I am making a knife from a blade blank (pre-supplied) and would like recommendations on how to finish it. Any flm type coating such as shellac or lacquer will be quickly worn away by hand contact and skin oils. I have seen this on pens that I’ve made and dipped in Deft lacquer. An oil finish would work, but it’s hard to get much gloss. Thanks for the advice.
Jay
Replies
JAYS,
I suggest you try MINWAX "HELMSMAN" spar urethane "gloss".
Thin the first coat 50% with thinner and wipe it into the grain.
When this drys follow with two or more coats and you should have a hard, durable shine.
Try pol/min turps 50/50, wipe on 5-10 coats, then buff up with wax
Did this for table fro my 3 and 5 years old destruto boys
I could not be happier with its just off gloss look and durability
Can you clarify pol/min? Also, the issue of prolonged direct skin contact with a handle is different than a table top or chair. Have you had actual experience with tool/knife handles or pens or something that will contact skin oil? Thanks very much.
Jay
typo sorry mate
poly/min turps (spirits in the usa) (( I am in australia-horrible about Steve Irwins death, by the way))

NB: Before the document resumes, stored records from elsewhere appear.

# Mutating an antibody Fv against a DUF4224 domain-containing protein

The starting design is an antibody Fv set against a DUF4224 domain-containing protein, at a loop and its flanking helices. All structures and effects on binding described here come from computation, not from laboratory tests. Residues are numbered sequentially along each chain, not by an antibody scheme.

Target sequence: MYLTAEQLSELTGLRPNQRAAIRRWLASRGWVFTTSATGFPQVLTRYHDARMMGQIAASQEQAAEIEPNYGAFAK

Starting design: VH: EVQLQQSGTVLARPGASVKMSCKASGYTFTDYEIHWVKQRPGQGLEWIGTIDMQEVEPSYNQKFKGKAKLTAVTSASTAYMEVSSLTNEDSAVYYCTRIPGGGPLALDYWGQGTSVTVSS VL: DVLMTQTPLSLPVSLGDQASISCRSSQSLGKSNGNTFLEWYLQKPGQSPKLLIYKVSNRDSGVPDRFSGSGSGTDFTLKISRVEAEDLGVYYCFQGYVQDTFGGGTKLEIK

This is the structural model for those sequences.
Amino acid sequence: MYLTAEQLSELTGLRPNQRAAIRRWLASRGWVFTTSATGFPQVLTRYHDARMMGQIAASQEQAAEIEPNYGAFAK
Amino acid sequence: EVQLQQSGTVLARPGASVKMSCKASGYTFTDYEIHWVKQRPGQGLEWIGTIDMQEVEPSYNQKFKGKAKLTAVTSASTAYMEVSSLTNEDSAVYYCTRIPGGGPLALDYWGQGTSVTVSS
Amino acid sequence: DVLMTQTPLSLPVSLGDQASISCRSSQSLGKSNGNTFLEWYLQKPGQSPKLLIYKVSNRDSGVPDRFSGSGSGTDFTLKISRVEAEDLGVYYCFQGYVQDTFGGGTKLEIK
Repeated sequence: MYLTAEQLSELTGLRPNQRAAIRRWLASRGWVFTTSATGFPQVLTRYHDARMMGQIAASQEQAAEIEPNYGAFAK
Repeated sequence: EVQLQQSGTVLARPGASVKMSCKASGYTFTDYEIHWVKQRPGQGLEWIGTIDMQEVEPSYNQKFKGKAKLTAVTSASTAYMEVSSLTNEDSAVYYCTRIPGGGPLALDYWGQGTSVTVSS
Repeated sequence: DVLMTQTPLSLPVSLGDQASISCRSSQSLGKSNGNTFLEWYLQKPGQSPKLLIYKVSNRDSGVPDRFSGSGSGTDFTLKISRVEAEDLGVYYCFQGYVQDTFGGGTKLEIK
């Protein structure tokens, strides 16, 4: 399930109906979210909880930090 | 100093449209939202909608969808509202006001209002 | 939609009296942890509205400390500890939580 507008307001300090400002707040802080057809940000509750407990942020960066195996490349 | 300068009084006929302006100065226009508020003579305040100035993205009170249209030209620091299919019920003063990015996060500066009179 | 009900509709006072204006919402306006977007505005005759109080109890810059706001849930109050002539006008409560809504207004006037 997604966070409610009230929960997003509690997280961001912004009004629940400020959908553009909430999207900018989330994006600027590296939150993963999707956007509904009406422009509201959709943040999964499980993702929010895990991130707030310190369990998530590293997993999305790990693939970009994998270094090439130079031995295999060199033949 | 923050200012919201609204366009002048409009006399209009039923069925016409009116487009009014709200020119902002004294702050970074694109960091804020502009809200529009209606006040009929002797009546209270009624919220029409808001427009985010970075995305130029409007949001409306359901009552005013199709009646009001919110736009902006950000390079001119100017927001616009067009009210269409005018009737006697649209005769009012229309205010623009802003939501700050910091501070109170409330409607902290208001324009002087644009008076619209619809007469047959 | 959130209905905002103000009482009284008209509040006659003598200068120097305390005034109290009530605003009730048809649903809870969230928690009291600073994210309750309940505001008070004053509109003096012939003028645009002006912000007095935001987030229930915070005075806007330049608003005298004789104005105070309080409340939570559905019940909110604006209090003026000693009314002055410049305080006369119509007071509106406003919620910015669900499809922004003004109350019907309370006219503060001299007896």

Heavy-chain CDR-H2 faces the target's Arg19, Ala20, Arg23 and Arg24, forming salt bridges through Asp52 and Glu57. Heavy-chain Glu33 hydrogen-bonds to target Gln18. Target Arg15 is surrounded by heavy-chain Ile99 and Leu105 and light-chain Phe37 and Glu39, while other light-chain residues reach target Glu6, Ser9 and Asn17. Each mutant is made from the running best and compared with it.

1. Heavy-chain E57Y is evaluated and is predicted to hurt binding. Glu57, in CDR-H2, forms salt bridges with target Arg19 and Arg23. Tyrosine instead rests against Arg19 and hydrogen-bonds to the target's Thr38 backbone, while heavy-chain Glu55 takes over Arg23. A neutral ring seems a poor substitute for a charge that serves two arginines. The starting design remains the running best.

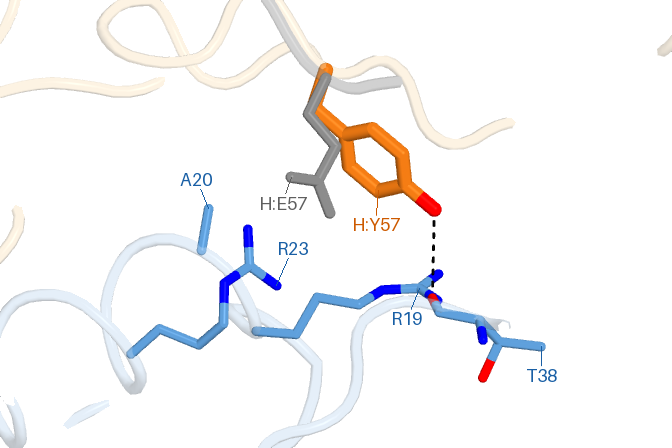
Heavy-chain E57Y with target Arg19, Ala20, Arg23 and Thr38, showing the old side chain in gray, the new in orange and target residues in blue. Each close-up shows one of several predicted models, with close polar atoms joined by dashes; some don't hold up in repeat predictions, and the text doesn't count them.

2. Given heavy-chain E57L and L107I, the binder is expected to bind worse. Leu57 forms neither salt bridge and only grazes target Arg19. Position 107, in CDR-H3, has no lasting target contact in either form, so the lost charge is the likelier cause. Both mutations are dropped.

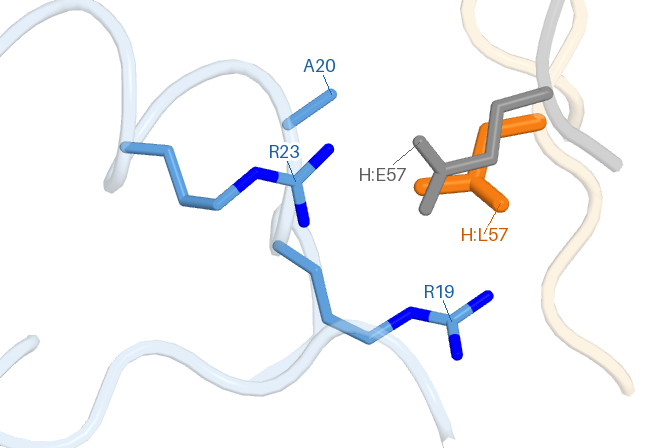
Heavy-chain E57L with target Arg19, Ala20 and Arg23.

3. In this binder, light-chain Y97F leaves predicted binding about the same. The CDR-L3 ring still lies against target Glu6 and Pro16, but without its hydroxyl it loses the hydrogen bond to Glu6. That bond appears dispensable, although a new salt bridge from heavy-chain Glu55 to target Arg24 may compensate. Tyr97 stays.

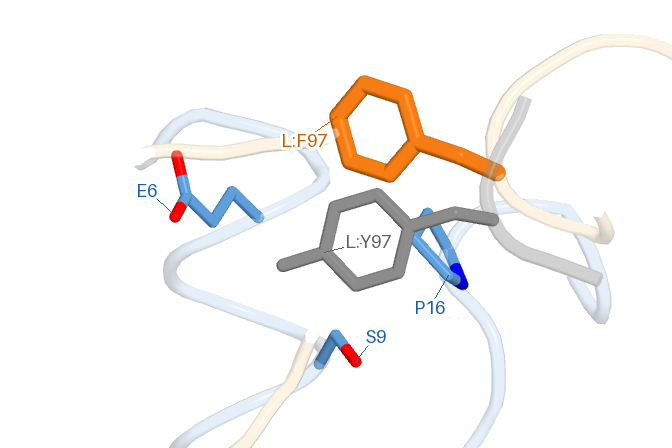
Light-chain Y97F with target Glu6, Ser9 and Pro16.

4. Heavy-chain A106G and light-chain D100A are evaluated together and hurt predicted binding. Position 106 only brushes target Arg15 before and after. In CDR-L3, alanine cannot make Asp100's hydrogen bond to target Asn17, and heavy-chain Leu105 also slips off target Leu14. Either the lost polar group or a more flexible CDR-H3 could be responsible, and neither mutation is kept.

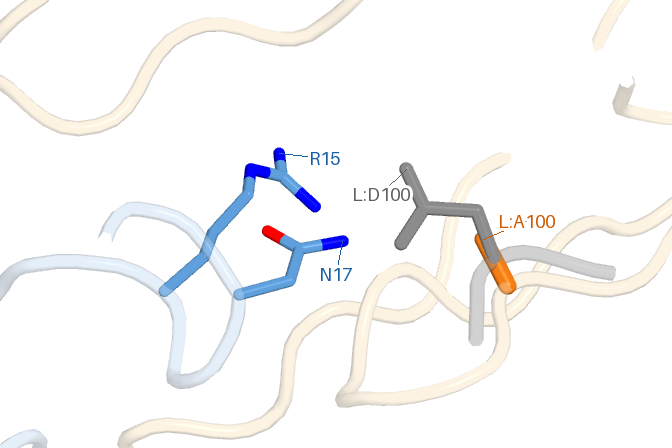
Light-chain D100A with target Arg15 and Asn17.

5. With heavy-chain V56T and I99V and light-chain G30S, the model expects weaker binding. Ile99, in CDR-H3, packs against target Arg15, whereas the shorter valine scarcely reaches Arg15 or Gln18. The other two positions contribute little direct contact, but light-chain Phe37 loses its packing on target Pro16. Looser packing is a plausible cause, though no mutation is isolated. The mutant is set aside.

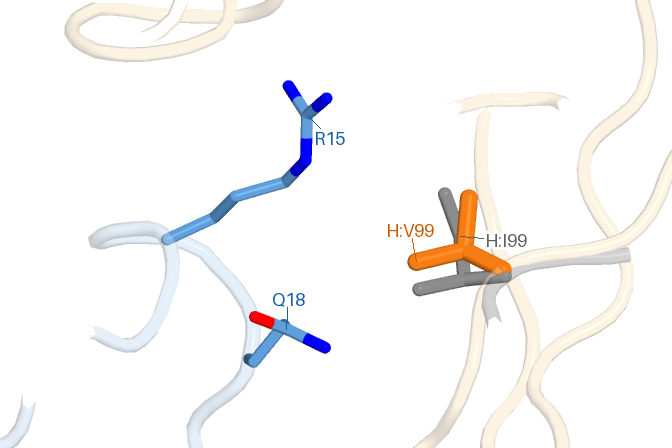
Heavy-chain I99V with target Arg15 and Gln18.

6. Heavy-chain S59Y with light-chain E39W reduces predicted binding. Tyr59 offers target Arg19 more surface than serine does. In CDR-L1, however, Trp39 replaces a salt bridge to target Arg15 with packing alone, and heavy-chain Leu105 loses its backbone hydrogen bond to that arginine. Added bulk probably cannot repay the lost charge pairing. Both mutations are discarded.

if worried re skin maybe spare the wax
Sorry to sound dim witted but I assume you mean polyurethane diluted with mineral spirits or turpentine? Have you had experience using this on handles? Yea. I heard about it. We always enjoyed watching him and were amazed that he hadn't been seriously hurt before.
Jay
You got the abbreviations right
unfortunately no direct experience with this on handles
don't know what the finish is on commercial handles
I guess some type of poly
Jay,
There is an outfit in Arizona called Knife and Gun finishing supplies. (800) 972-1192 or [email protected]. You can send them your knife blanks and they will stabilize them with some kind of super hard acrylic. You can then shape the wood (or turn, in the case of pens), sand, and polish to a very high gloss without having to finish them with anything. This process is called "stabilizing" the blank. I found out about it on a pen turners forum where they were discussing different ways to stabilize burl and spalted pen blanks to harden them. The pens turn and finish like plastic after stabilization. They use some sort of vacuum system so the acrylic penetrates all the way through the wood, it is not just sitting on the surface, so sweat, etc. doesn't harm the finish. I dare say it's nearly indestructable. Makes a beautiful knife handle. The prices are as follows: 1 to 5 pounds -$13 per pound , 5 to 10 pounds- $11 per pound , over 10 pounds - $9 per pound. This is the weight of the wood after stabilizing. It seems a bit expensive at first, but if you send a few things in at a time it's really not that bad. I can get 2 to 3 sets of knife scales done per pound usually. It also does a great job of keeping woods like snakewood from checking, which usually happens a month or so after I finish a knife. Just so everyone knows, I am not affiliated with this company in any way, but I have received great service with them in the past. Good luck and let us know how your knife turns out.
Lee
I am a woodworker and make furniture but this is my first attempt at a knife. There are lots of knife-making suppliers on the web that have various kits for fixed blade and folding knives. Could you recommend a particular outfit that supplies good quality blades? I am not prepared to start making my own blades from steel blanks at this point.
Jay
Hi Jay,
The only 2 online sources I have used are knifekits.com and knifeandgun.com. Knifekits.com has nicer blades in my opinion, but they are a little higher in price. I would recommend starting with a fixed blade knife if this is your first project. The folders can be a bit tricky to get just right. Both outfits have tons of supplies and also books/videos on knife crafting. You could try ebay as well, I buy blades from some sellers on there, mostly damascus. I don't make my own blades, but I think eventually I may try my hand at it. I have the good fortune to have a very talented knife maker who lives up the road from me. Good luck and keep us posted!
Lee
Thanks very much.
Jay
One more question. Is it better to shape the "scales for the handle first to reduce the weight prior to having it impregnated with that polymer, or should you send them a rectangular piece and shape it after it is chemically treated? Will it shrink if you shape it first?
Jay
Hi Jay,
That's a good question. I don't do any major shaping to my blanks, other than to cut them in the shape of the handle before I send them in. I still leave them oversized a bit, and then sand and polish the scale after it is assembled to the blade - but this is just my personal preference. I don't think heat is applied, so I see no reason why the blank would shrink, but you may want to call and ask them. I have never noticed any shrinking with the blanks I have sent in.